§ Data shown:
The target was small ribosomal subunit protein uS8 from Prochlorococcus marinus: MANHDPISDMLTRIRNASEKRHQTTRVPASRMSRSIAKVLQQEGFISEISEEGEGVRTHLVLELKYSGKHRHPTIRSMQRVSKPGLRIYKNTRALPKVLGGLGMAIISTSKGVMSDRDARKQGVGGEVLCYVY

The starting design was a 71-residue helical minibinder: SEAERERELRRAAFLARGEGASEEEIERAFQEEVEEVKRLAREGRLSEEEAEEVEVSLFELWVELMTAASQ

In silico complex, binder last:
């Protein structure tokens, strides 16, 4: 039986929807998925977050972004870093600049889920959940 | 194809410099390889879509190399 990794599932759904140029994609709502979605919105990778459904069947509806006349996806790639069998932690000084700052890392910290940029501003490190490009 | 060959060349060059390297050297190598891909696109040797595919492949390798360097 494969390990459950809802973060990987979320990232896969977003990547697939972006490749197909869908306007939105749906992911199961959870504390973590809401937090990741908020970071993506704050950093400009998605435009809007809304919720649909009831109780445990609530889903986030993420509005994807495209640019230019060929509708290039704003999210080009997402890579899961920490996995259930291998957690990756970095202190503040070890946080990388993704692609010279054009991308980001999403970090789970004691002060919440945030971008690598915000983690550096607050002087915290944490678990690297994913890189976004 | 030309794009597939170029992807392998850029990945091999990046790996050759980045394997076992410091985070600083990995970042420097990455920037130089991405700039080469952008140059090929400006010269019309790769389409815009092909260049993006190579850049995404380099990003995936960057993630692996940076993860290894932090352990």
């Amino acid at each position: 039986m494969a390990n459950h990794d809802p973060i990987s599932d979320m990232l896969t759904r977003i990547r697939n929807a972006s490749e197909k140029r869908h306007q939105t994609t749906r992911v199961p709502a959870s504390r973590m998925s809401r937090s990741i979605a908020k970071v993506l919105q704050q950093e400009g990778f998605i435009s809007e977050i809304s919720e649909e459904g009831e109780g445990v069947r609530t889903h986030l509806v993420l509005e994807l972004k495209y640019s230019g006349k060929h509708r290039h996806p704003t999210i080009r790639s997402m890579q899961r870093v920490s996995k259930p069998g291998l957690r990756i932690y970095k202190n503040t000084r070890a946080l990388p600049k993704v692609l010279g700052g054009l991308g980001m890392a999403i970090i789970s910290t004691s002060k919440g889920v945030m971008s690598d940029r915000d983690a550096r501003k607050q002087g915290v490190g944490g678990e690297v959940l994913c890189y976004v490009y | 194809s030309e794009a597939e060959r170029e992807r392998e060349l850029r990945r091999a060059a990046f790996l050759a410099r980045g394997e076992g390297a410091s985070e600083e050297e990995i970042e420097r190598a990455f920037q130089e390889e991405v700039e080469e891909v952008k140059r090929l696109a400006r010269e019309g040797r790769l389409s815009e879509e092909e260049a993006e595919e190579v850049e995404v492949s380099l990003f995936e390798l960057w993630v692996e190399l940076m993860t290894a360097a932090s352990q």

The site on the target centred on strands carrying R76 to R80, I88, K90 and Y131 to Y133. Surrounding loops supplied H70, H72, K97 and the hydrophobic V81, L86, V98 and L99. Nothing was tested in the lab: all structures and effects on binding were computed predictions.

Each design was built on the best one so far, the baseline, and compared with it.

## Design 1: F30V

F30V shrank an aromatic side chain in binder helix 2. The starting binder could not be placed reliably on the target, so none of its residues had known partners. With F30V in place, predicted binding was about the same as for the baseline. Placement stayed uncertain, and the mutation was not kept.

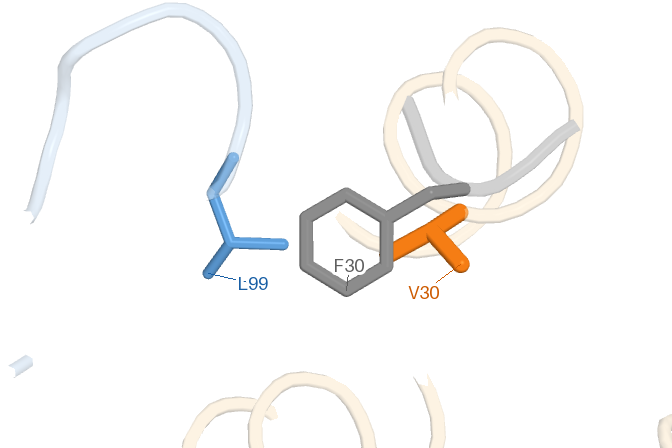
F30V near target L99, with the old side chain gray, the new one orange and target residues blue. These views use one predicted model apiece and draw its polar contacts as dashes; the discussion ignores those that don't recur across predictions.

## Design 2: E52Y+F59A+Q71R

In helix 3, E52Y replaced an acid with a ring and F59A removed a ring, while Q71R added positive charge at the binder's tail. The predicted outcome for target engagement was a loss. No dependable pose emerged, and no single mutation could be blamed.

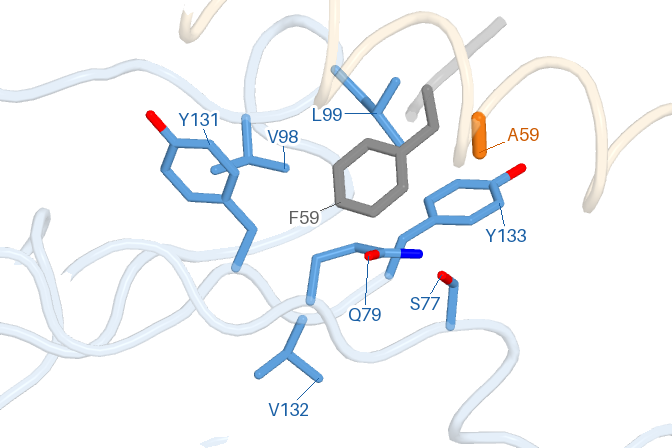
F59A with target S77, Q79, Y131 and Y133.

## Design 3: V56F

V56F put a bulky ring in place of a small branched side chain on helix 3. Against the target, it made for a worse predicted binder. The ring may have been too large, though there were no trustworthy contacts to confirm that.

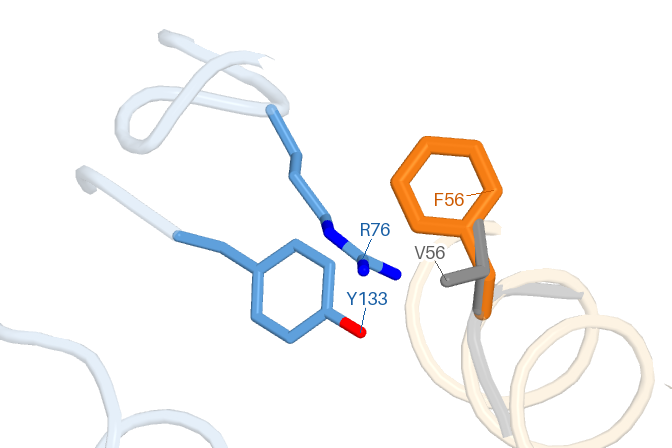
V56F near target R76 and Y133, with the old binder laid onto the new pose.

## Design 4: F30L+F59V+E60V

§ Task to carry out: Leave out every line above except those from the line with "Each design was" up to and including the line with "F30V shrank an", and copy those exactly.

§ Exercise response:
Each design was built on the best one so far, the baseline, and compared with it.

## Design 1: F30V

F30V shrank an aromatic side chain in binder helix 2. The starting binder could not be placed reliably on the target, so none of its residues had known partners. With F30V in place, predicted binding was about the same as for the baseline. Placement stayed uncertain, and the mutation was not kept.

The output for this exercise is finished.